There’s been a growing discussion about whether we’re entering an AI bubble and it’s prompting business leaders to pause and carefully evaluate their next steps. Analysts point to inflated valuations, speculative investment and widespread hype around generative AI – often detached from actual revenues or proven results. This has led many executives to wonder how to translate AI’s promise into measurable business value and what strategies are needed to unlock positive ROI.
In our AI Readiness Report, only 6% of UK firms reported positive returns across all AI initiatives, while 39% of workers said their company’s AI strategy was mostly hype. These findings align with broader scepticism: when expectations and market sentiment outpace operational reality, even advanced tools struggle to deliver.
These figures point to a fundamental challenge: AI success is not primarily dependent on the technology itself. Crucially, it’s how AI is implemented and how teams are empowered to use it effectively. With the right foundations, clear processes and teams equipped to use AI tools confidently, organisations can move past the hype and begin realising meaningful gains.
Bridging the hype gap
Many organisations are rushing to adopt AI without a clear plan, with 40% of UK respondents experiencing reliability issues with AI projects. There is a tendency to assume that introducing AI into a process will automatically improve outcomes. But without pre-defined use cases, measurable objectives and clear criteria for success, AI initiatives can quickly become an expensive experiment rather than a strategic advantage. Misaligned workflows, poor-quality underlying data, or teams lacking confidence in using the technology can all undermine adoption and prevent AI from delivering meaningful business value.
It’s important to focus on what problem they are trying to solve and how AI will create tangible value to help achieve that goal. Establishing success metrics before deployment ensures that teams have a shared understanding of targets and can assess progress objectively. By focusing on outcomes that accelerate work rather than simply increasing output, leaders can avoid generating unnecessary ‘noise’ or cognitive overhead, ensuring that AI delivers on real value instead of just more content. This focus on outcomes rather than tools also mitigates the risk of hype-driven disappointment, which can erode confidence in AI across the organisation.
Putting people first in AI deployment
Even with the right strategy in place, AI implementation will fall short if employees are not equipped to use it confidently. Our survey found that a third of workers frequently encounter AI tools that come with unclear instructions and inconsistent guidance. The result is frustration, slower productivity, inefficiency and, in some cases, resistance to tool adoption, which can erode trust in the broader AI strategy.
AI is far from a replacement for human insight – it works alongside humans to augment decision-making, speeding up analysis, reducing busywork and revealing blind spots. To get the most value, employees need guidance on when and how to use AI, such as treating it as a sparring partner or co-collaborator rather than a replacement for critical ideas. They also need solid documentation of processes and tacit knowledge to support AI outputs, as well as transparency around the tool’s limitations, so they can make informed decisions.

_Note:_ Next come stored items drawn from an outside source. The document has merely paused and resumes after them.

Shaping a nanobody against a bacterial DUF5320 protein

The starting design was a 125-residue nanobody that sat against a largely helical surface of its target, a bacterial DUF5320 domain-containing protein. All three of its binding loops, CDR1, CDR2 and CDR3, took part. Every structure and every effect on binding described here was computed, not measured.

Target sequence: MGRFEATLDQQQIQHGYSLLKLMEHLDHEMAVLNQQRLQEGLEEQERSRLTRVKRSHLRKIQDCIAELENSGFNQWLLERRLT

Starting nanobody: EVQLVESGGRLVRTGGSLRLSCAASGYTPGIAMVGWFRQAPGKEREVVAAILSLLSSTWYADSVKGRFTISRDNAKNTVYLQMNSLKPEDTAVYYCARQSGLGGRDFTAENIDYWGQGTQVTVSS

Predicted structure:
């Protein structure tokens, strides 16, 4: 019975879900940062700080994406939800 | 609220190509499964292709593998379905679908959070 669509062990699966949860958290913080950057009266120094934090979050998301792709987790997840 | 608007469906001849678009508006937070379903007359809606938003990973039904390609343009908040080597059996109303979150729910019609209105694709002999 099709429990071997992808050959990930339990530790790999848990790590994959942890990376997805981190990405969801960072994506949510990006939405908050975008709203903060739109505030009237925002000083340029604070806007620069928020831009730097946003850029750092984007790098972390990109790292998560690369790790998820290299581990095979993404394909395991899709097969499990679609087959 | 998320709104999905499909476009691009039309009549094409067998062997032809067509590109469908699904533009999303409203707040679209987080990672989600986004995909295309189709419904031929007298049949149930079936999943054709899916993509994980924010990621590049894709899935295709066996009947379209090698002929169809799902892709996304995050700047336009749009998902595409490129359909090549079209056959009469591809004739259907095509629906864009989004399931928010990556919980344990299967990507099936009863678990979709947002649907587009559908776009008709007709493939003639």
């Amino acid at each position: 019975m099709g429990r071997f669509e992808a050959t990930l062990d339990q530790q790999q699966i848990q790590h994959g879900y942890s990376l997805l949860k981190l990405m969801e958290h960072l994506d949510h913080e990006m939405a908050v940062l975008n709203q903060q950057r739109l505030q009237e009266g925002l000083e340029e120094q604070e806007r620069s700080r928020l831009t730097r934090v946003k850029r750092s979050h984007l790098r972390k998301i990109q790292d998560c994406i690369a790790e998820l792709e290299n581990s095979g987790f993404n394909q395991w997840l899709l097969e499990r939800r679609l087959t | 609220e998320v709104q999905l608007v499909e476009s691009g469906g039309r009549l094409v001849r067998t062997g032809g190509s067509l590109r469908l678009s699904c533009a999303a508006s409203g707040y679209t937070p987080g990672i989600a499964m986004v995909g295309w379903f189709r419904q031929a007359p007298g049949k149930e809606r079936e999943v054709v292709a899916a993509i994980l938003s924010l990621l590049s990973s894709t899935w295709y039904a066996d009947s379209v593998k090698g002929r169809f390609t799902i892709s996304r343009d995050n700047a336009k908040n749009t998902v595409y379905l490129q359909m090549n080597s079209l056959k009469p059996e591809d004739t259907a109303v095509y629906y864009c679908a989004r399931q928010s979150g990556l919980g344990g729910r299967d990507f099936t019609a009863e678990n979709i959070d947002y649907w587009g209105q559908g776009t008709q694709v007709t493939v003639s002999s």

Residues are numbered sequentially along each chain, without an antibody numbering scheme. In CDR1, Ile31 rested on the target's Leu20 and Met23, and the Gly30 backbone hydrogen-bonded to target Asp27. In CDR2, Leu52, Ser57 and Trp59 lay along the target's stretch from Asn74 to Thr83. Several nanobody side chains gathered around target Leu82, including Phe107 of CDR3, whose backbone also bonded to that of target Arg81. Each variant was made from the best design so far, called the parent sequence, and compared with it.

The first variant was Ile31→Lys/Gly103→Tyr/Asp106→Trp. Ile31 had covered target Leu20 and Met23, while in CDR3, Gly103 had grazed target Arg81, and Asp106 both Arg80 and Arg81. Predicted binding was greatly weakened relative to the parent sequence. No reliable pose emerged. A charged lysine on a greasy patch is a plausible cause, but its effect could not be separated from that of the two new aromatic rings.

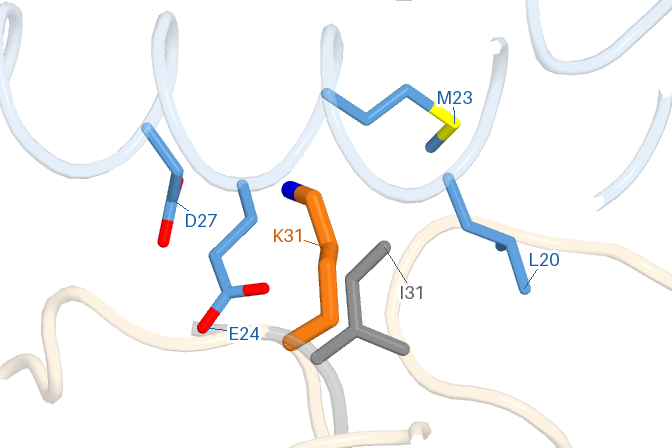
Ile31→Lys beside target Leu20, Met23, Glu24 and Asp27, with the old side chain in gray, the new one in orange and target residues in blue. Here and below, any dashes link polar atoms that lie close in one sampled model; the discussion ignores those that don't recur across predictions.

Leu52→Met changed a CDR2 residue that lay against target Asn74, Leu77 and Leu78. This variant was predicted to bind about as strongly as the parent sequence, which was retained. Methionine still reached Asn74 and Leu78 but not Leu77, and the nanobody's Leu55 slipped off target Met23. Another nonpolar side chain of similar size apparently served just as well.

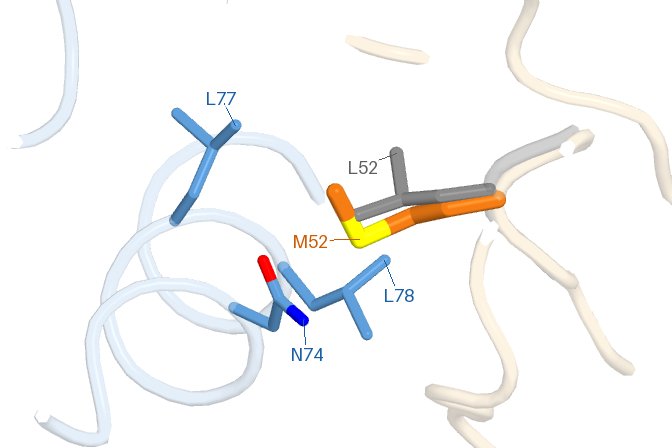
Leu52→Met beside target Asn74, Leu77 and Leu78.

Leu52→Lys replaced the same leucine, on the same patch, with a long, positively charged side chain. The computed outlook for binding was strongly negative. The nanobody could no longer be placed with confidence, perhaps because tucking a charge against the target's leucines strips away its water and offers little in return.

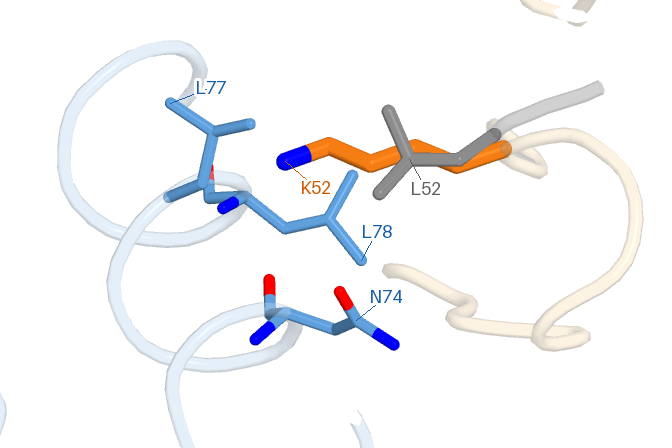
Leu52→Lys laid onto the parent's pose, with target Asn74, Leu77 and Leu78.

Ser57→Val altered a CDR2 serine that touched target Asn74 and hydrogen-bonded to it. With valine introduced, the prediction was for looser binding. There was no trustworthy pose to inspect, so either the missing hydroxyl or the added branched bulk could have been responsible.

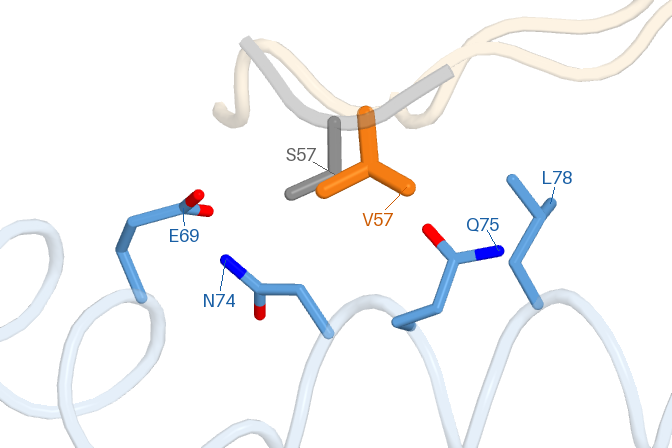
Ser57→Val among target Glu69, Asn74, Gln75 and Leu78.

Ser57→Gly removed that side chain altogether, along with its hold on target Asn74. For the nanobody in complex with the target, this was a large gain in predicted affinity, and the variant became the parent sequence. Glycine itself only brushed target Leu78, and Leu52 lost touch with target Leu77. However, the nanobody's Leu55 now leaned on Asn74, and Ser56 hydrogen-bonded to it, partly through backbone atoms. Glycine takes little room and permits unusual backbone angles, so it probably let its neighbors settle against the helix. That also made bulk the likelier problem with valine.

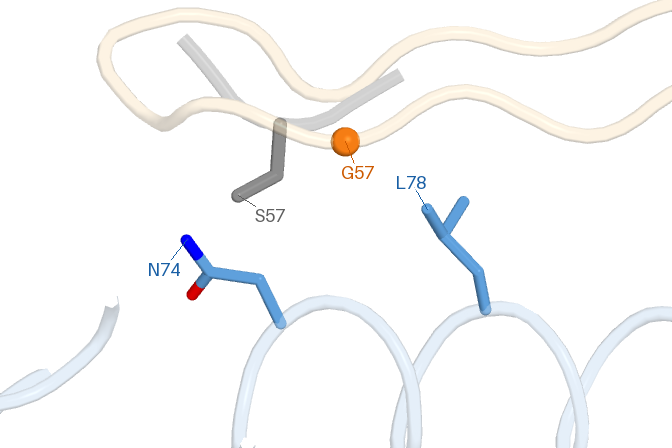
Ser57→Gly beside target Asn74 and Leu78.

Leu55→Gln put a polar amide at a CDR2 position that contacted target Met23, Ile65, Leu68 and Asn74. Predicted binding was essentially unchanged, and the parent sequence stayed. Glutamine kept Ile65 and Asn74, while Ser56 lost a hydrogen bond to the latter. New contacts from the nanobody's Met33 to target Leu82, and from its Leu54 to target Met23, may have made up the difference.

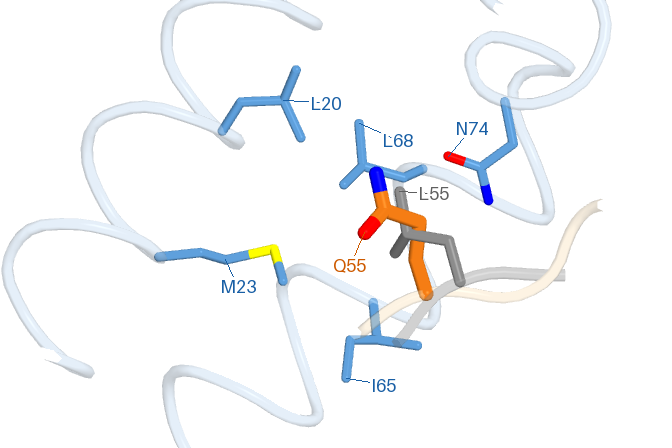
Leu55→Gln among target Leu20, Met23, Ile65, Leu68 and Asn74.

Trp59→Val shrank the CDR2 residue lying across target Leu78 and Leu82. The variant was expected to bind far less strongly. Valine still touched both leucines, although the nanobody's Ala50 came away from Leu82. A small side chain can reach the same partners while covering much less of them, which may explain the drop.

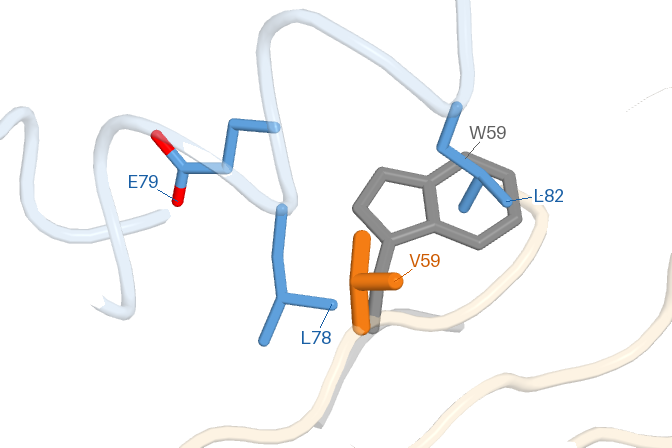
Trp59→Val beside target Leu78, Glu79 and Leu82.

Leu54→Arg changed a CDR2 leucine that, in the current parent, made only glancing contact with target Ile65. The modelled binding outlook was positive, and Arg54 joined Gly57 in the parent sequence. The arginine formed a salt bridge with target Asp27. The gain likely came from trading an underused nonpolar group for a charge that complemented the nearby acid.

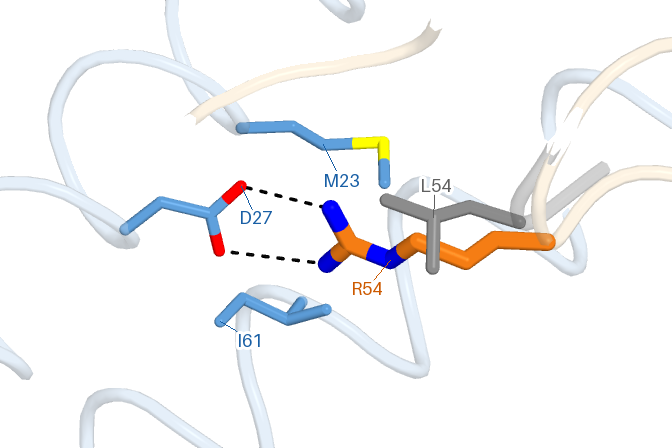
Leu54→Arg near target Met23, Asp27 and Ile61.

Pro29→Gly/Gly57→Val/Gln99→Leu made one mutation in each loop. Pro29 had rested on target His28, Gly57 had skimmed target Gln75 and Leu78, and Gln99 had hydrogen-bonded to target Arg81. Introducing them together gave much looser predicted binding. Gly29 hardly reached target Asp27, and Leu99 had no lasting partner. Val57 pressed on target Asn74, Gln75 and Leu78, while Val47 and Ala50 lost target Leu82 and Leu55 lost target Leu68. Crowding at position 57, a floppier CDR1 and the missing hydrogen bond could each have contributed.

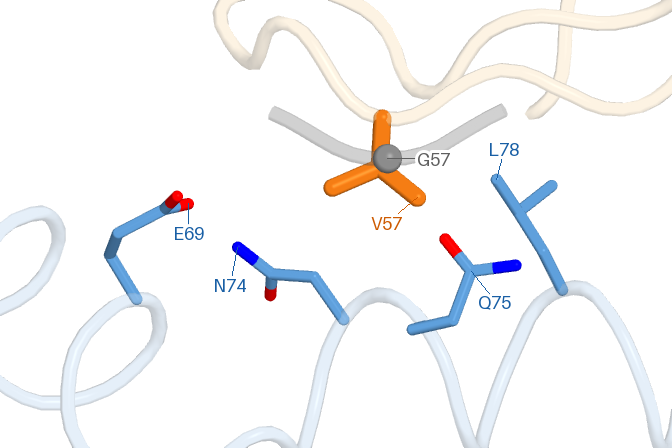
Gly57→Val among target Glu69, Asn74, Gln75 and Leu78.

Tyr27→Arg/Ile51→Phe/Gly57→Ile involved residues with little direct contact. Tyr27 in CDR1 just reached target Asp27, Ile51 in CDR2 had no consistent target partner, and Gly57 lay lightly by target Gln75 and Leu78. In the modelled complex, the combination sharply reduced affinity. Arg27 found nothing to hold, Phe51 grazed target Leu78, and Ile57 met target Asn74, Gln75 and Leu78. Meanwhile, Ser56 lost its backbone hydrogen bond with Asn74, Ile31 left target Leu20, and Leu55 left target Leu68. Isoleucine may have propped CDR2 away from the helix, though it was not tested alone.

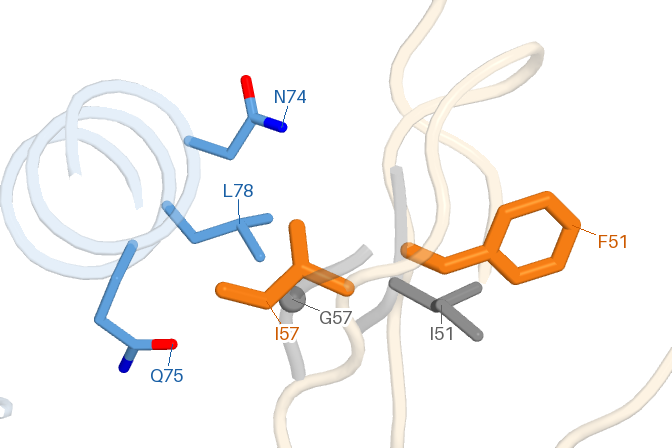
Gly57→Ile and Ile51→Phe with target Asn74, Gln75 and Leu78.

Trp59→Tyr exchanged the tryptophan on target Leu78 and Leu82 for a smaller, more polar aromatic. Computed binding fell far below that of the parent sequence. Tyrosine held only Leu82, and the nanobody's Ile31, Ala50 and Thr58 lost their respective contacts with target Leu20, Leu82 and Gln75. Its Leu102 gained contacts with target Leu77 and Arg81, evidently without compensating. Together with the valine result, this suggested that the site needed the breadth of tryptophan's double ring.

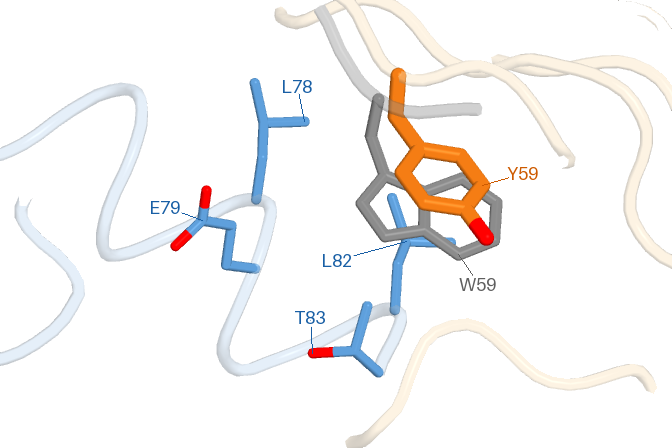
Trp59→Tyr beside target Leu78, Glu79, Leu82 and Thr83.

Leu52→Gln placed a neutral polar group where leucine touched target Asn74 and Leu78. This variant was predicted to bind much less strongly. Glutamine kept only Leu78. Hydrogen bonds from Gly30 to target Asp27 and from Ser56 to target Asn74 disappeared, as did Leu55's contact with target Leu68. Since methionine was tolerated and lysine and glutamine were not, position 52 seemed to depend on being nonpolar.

Providing this guidance builds confidence, which increases psychological safety and autonomy. Employees feel safe experimenting, making mistakes and asking questions, which drives adoption and engagement. By designing AI interventions that support and enhance employees’ work, organisations can build trust and demonstrate real value. Streamlining processes, providing training, and embedding clear guidance into workflows all contribute to that goal. Organisations that take this approach see higher engagement, better adoption and ultimately, stronger business outcomes as a result.
Documentation and workflow readiness
AI effectiveness is also heavily dependent on the readiness of organisational workflows and knowledge. Many teams still face uneven foundations, with almost a third (30%) of UK knowledge workers saying that poor data quality is the biggest barrier holding their organisation back. AI relies on clear, consistent information to deliver value. In organisations where documentation is incomplete or difficult to navigate, teams can end up duplicating work because they cannot find prior insights, wasting time instead of applying AI effectively.
Employees need context on how tasks relate to one another, why certain processes exist, and where AI can add value. Comprehensive, well-organised documentation is therefore a prerequisite for meaningful AI adoption. Clear workflows and accessible information not only improve the efficiency of AI tools, but they empower employees to make informed decisions. Organisations that build this foundation will find their AI initiatives scale more smoothly. They also see tangible gains sooner because teams spend less time troubleshooting or retracing steps and more time using insights to solve real business problems.
Beyond efficiency, documentation also plays a role in accountability and transparency. As AI becomes more embedded in decision-making processes, being able to trace recommendations and actions back to a clear source of truth reduces errors, ensures compliance, and builds confidence in both the technology and the people using it.
Making AI work
Too often, organisations focus on acquiring technology without addressing the human and operational factors that determine success. UK businesses have the tools at their disposal, but positive ROI will remain elusive until employees are equipped, workflows are ready, and AI is integrated effectively. By addressing these challenges, UK organisations can turn AI from a source of hype and frustration into a driver of real productivity and competitive advantage.